刘禅双手一摊,答道:“他听我说今日给你治腿,便请求来看你一眼。我们可不知道你们是哥俩。”
祖石见兄长被照顾的挺好,心里又是感激又是惭愧,抹了抹眼泪对祖山说:“哥,咱们追杀左将军的夫人,落在人家手里非但不杀,还给弟兄们治伤。这两日审问也不曾用刑。我看左将军是个英雄,咱降了吧。”
其实这念头在早上得知腿保住了的时候祖山也想过,但这刘备是孙权的妹夫呀,吴军把起事的山越部落不分老幼杀了个遍,这血海深仇让他怎么降?

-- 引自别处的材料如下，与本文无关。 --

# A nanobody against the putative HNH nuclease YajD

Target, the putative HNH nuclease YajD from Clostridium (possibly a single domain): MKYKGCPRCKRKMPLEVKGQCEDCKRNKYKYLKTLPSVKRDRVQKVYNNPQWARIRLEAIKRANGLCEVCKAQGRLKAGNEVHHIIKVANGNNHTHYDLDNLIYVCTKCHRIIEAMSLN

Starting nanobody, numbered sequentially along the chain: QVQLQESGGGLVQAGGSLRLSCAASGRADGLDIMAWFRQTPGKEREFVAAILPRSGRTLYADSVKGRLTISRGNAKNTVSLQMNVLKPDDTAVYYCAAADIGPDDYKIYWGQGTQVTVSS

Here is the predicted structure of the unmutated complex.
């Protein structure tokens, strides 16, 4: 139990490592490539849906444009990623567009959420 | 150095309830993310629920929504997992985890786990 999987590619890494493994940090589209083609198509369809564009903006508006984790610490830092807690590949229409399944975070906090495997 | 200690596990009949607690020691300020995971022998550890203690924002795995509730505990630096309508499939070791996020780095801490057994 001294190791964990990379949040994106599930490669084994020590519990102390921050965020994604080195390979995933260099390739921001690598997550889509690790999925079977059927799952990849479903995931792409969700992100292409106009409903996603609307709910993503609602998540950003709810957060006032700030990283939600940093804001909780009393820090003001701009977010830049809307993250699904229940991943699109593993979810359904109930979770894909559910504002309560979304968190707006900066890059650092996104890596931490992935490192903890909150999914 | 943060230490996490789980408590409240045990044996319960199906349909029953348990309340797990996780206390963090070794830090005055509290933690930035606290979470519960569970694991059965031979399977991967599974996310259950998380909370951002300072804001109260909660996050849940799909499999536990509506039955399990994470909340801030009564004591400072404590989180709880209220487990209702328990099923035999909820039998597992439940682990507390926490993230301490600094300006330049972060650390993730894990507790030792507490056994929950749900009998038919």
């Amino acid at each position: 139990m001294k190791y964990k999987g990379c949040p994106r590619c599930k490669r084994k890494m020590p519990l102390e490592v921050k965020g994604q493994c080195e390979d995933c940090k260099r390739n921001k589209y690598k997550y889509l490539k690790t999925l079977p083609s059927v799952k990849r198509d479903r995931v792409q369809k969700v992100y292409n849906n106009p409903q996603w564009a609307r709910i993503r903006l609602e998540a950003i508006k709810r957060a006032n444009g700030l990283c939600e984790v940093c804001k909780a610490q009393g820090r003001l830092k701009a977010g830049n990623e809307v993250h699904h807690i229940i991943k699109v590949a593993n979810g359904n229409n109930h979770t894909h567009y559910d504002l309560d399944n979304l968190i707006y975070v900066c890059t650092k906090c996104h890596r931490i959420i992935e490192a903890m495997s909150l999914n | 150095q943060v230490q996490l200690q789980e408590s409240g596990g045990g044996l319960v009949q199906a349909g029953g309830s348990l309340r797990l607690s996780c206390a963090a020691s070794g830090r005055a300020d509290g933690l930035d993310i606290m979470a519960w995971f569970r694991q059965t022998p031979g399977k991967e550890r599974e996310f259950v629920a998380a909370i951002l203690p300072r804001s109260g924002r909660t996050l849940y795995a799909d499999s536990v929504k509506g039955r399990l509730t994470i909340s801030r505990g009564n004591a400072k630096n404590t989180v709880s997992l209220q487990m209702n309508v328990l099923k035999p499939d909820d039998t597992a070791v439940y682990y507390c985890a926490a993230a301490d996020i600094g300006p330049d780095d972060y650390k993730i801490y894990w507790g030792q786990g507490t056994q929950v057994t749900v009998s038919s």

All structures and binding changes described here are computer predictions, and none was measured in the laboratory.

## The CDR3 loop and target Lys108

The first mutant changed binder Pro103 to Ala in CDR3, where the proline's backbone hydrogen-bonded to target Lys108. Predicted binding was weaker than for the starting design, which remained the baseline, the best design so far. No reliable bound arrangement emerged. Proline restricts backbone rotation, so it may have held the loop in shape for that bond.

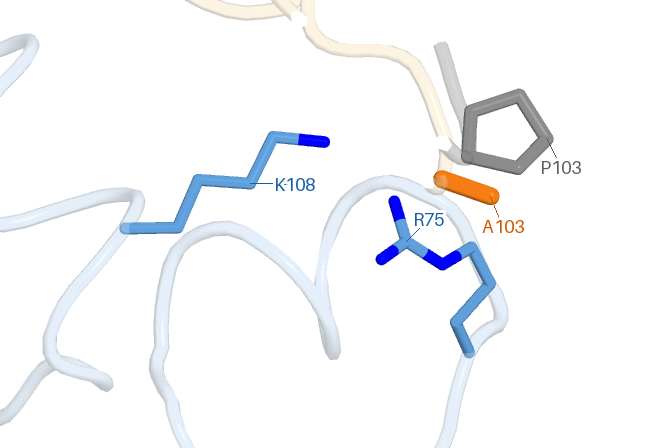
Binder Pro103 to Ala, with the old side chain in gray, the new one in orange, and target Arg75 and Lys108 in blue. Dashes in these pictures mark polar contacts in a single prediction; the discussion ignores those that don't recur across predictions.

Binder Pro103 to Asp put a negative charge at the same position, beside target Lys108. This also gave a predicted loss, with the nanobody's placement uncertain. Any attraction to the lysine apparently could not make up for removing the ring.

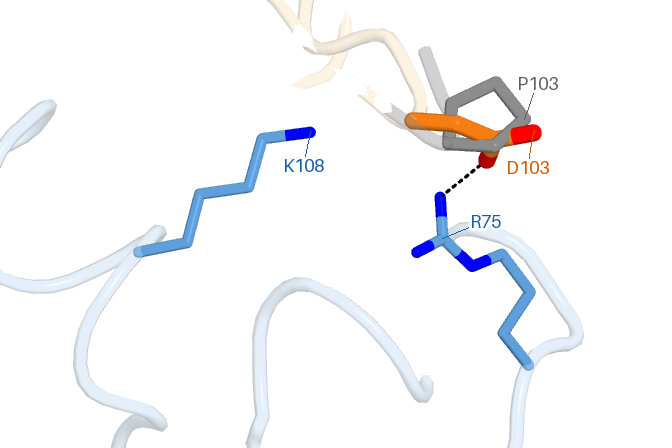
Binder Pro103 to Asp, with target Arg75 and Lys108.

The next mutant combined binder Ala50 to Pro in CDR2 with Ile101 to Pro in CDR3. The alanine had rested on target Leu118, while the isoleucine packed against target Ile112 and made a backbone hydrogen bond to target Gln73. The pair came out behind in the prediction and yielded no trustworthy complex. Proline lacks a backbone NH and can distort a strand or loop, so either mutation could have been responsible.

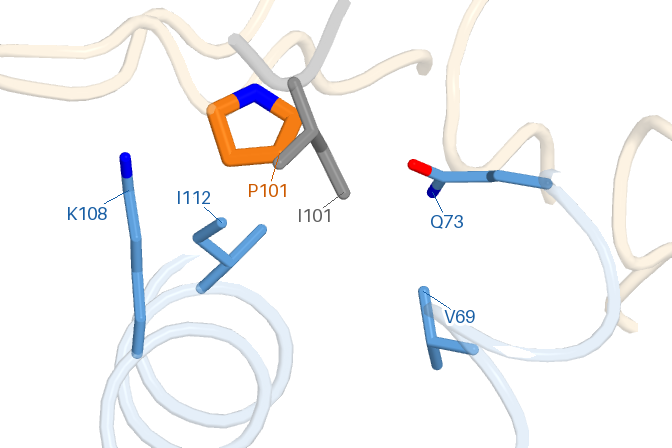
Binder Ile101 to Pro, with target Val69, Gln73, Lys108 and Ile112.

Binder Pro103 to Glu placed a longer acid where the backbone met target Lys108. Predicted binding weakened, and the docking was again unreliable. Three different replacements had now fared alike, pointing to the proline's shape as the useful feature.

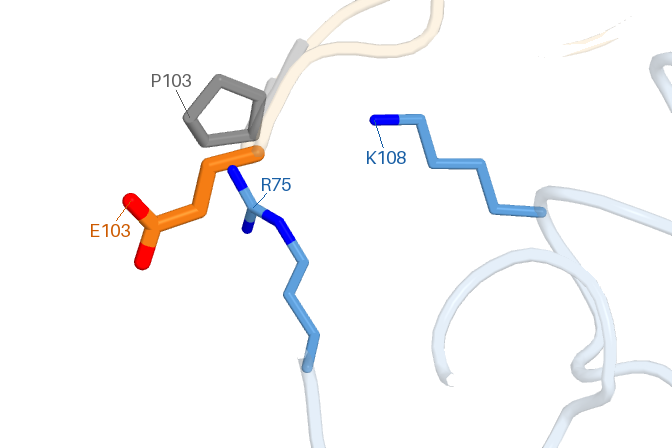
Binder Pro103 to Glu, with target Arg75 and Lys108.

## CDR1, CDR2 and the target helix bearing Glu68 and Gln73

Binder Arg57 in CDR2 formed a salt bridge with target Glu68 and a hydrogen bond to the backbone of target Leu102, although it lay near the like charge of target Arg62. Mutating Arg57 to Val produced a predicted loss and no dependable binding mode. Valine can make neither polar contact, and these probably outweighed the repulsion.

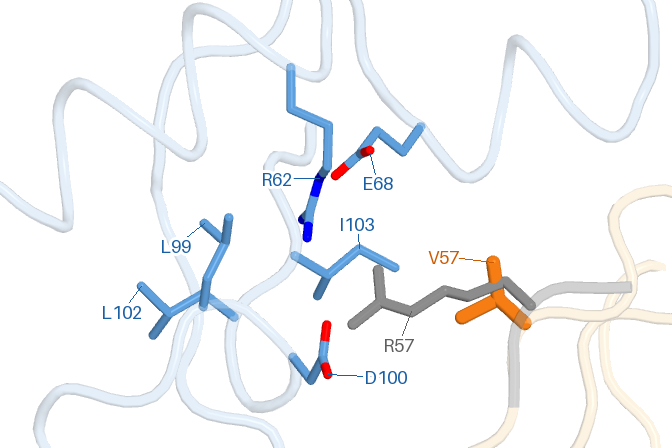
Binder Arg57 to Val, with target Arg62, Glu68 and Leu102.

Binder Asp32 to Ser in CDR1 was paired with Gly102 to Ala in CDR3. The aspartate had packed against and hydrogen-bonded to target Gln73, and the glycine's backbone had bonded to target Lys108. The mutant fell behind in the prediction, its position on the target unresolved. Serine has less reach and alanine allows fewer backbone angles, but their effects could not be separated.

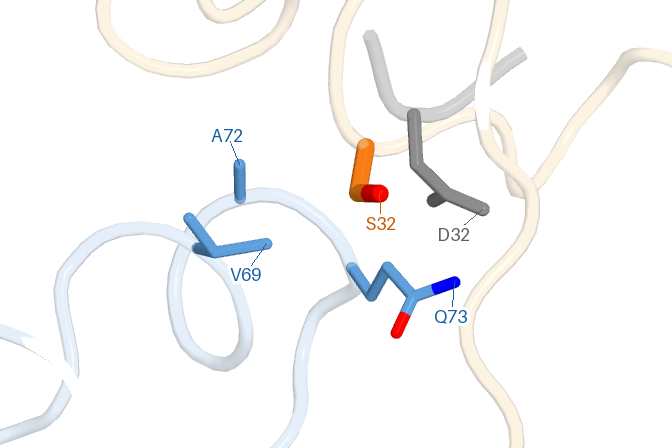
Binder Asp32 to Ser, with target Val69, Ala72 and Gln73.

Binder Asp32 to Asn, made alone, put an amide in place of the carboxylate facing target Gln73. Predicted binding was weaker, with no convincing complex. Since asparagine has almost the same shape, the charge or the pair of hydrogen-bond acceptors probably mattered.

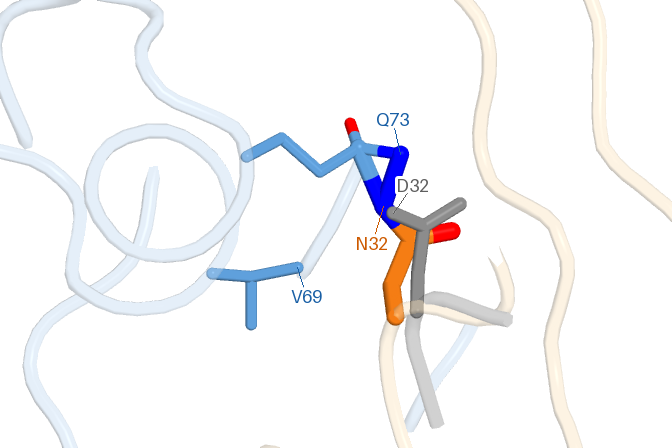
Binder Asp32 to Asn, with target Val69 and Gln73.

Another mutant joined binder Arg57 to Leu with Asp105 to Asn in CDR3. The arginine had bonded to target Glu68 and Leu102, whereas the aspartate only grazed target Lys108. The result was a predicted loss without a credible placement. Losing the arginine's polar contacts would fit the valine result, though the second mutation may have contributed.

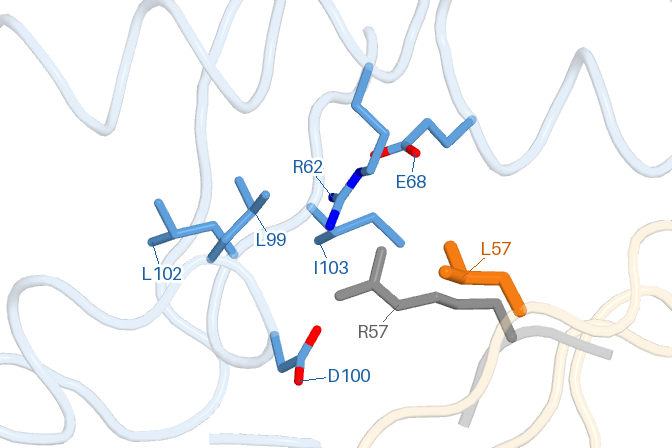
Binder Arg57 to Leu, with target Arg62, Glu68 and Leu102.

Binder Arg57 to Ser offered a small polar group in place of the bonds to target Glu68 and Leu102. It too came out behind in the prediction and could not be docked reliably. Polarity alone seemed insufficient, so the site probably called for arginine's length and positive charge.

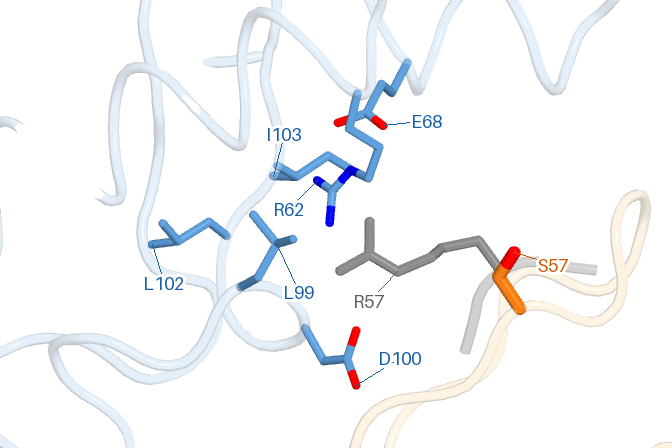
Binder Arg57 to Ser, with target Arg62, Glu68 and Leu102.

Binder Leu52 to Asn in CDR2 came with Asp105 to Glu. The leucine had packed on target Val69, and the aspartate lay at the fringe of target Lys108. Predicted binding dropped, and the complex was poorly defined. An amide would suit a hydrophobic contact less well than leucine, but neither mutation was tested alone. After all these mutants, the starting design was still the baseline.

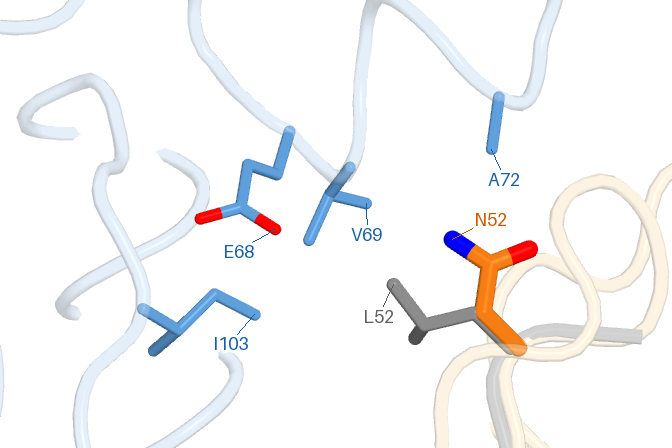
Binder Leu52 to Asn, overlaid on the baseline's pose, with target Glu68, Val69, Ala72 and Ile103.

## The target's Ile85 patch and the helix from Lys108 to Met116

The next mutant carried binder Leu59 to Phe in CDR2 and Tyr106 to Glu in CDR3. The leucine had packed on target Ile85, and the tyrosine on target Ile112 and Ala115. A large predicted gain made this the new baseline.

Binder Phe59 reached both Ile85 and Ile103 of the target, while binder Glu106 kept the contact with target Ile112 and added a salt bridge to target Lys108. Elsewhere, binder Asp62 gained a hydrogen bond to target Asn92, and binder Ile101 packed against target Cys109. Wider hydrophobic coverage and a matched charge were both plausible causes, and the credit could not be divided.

“降?你说得容易。你忘了咱一族的老幼妇孺是被谁杀的了?”
“哥,那是孙权干的,与左将军无干呀。”
“哼,孙权是刘备的内弟,他俩怎么无干了?”
刘禅这回听明白了。原来这些人是和孙权有仇,迁怒到孙夫人身上。
见这半瘫佬态度坚决,心想不如在他兄弟身上突破。于是提高嗓门说道:“就到这儿吧。他这腿需要静养,不宜打扰太甚。”
说罢对赵云使个眼色。赵云会意,将祖石带出了房间。
“刘、刘禅”,祖山不知他们要如何处置弟弟,急得喊了一声。
刘禅听他叫,转身问:“啥事?”
“你们,打算如何处置他?”
“放心吧。你我们都给治了,还能把他咋样?要处置也不须等到现在。你以为谁都跟你一样?”
“我?我怎样?”祖山听他话里有话,不禁恼火。
“你跟孙权有仇,没本事找孙权来报仇,却拿他妹妹出气?真够出息的!我就问你跟孙权有啥区别?不一样都是滥杀无辜么?”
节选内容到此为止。